— Problem requirements —
Show every line of the data that includes the word "pose".

— Supplied records —

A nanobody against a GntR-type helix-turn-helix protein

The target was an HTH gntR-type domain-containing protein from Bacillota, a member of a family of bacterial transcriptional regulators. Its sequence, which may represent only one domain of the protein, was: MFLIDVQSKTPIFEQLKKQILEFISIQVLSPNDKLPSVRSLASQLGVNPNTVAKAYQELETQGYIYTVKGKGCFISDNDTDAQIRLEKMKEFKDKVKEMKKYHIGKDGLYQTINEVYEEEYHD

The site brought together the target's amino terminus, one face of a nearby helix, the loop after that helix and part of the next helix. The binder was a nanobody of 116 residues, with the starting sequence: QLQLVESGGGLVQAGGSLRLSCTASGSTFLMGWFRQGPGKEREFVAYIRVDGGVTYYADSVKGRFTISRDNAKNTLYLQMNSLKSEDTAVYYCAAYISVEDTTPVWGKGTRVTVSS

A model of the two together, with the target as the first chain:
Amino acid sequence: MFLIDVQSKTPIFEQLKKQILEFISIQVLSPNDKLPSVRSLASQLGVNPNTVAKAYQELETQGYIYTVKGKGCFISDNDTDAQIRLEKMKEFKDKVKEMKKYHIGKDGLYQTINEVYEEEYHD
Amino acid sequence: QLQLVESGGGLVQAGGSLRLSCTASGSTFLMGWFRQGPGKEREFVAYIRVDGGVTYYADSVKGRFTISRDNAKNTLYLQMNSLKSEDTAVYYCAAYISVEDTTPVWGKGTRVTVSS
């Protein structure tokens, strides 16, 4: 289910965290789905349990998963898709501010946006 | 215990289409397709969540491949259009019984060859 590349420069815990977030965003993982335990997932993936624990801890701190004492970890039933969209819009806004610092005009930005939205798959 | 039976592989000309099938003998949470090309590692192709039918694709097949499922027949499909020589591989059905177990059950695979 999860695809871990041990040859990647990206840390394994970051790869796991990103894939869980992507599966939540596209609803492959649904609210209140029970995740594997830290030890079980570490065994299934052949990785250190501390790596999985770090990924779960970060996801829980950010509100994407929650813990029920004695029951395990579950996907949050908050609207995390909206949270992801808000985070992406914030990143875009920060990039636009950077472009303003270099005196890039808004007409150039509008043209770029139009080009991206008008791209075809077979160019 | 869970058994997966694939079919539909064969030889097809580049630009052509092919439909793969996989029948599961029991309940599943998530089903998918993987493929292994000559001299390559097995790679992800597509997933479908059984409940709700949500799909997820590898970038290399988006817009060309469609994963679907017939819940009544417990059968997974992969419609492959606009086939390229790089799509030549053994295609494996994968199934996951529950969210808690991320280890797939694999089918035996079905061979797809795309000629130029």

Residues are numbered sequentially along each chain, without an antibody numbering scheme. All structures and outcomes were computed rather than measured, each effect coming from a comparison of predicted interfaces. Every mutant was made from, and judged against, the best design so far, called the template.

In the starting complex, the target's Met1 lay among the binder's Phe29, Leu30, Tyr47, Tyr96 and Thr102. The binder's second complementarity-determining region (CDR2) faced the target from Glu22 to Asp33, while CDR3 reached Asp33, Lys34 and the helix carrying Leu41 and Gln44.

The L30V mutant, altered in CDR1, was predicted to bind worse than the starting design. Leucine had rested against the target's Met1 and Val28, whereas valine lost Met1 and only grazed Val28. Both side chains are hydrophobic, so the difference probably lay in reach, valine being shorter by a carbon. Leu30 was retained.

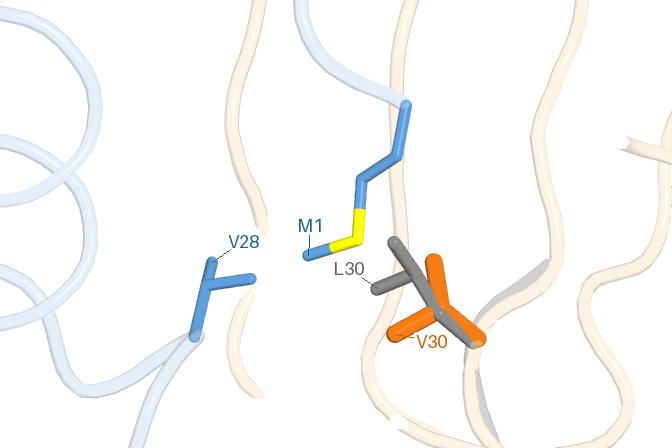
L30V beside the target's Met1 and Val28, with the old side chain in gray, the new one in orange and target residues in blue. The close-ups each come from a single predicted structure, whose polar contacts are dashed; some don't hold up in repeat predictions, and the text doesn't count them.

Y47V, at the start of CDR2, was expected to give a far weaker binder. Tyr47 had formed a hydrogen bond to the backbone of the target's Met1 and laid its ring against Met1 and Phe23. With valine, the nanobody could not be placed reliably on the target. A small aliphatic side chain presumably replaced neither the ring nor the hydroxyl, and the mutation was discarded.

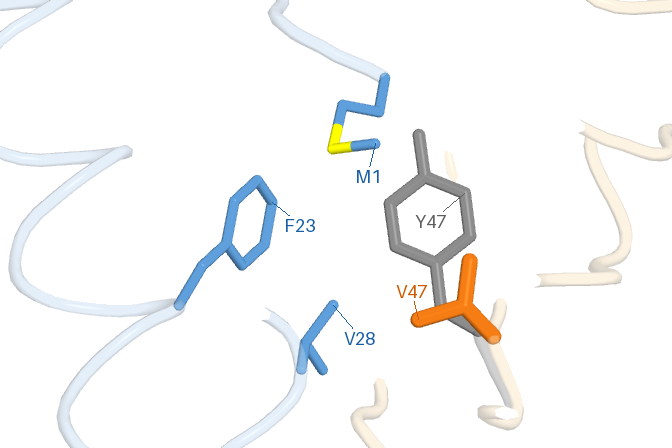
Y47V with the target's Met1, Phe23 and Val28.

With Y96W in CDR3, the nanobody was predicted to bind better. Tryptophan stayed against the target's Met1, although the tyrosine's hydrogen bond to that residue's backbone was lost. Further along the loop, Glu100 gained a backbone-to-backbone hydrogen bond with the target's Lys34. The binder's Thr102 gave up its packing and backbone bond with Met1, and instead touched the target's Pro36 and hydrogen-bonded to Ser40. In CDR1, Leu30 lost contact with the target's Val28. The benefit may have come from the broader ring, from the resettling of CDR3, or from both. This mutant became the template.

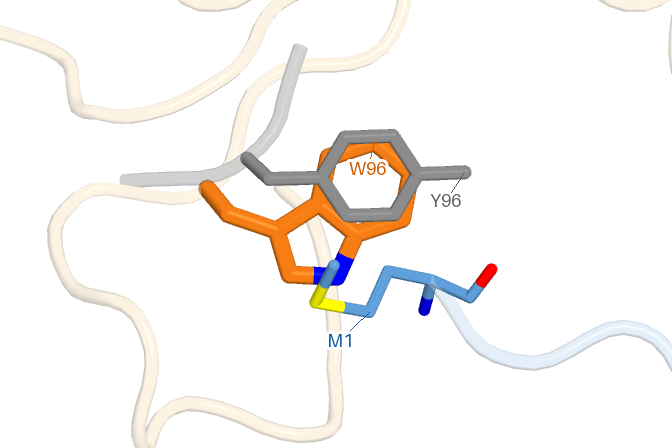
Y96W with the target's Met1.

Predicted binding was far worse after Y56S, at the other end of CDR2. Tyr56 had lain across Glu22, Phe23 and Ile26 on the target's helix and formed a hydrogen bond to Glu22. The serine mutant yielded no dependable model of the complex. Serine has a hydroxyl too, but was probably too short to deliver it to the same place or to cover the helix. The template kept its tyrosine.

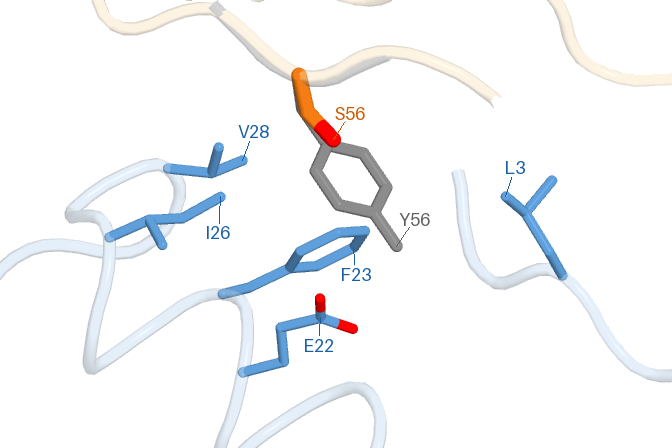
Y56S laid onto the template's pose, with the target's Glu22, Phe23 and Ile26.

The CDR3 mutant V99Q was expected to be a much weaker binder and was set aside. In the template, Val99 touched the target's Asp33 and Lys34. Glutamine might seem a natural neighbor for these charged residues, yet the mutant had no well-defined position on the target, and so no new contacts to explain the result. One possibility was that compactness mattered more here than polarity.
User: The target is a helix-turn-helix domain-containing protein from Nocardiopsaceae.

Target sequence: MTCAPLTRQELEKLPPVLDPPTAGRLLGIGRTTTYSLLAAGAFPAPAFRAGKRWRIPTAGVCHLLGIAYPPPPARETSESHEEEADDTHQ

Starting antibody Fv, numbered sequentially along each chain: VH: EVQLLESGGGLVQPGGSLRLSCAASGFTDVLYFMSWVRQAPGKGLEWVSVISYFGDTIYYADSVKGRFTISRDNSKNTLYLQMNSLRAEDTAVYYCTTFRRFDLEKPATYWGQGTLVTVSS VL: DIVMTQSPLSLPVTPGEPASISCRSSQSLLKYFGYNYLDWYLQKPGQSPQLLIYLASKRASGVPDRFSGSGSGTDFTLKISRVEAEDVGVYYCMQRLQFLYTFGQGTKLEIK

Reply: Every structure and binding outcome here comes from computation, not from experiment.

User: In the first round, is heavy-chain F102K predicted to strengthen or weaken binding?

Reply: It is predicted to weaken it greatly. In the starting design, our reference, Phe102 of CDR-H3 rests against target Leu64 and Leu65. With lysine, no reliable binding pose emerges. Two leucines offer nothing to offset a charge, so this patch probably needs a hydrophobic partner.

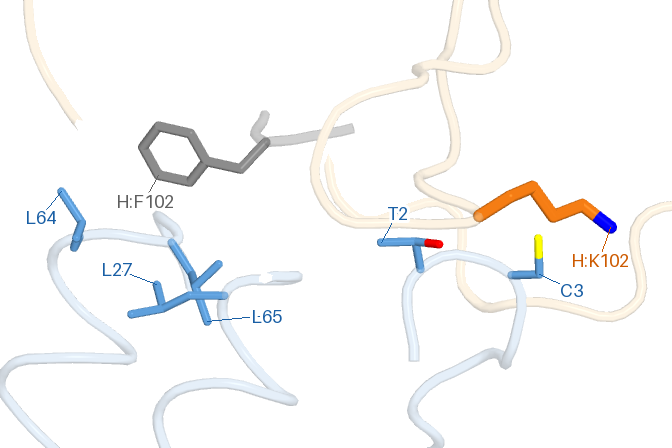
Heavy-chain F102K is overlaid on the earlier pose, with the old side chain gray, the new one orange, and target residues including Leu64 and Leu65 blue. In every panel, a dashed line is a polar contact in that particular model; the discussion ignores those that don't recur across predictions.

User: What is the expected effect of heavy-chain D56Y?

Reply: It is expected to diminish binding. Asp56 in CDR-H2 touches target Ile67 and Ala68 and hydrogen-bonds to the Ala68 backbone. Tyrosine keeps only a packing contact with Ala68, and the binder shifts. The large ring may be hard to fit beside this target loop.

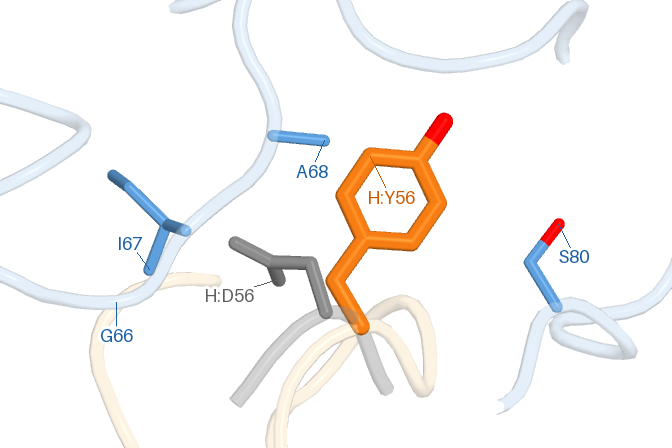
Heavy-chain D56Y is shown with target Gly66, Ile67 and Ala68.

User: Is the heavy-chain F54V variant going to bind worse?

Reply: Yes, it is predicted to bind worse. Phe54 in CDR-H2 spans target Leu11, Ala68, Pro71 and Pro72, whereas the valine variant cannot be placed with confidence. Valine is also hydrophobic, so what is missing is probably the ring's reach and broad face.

— Solution to the exercise —
Y56S laid onto the template's pose, with the target's Glu22, Phe23 and Ile26.
Reply: It is predicted to weaken it greatly. In the starting design, our reference, Phe102 of CDR-H3 rests against target Leu64 and Leu65. With lysine, no reliable binding pose emerges. Two leucines offer nothing to offset a charge, so this patch probably needs a hydrophobic partner.
Heavy-chain F102K is overlaid on the earlier pose, with the old side chain gray, the new one orange, and target residues including Leu64 and Leu65 blue. In every panel, a dashed line is a polar contact in that particular model; the discussion ignores those that don't recur across predictions.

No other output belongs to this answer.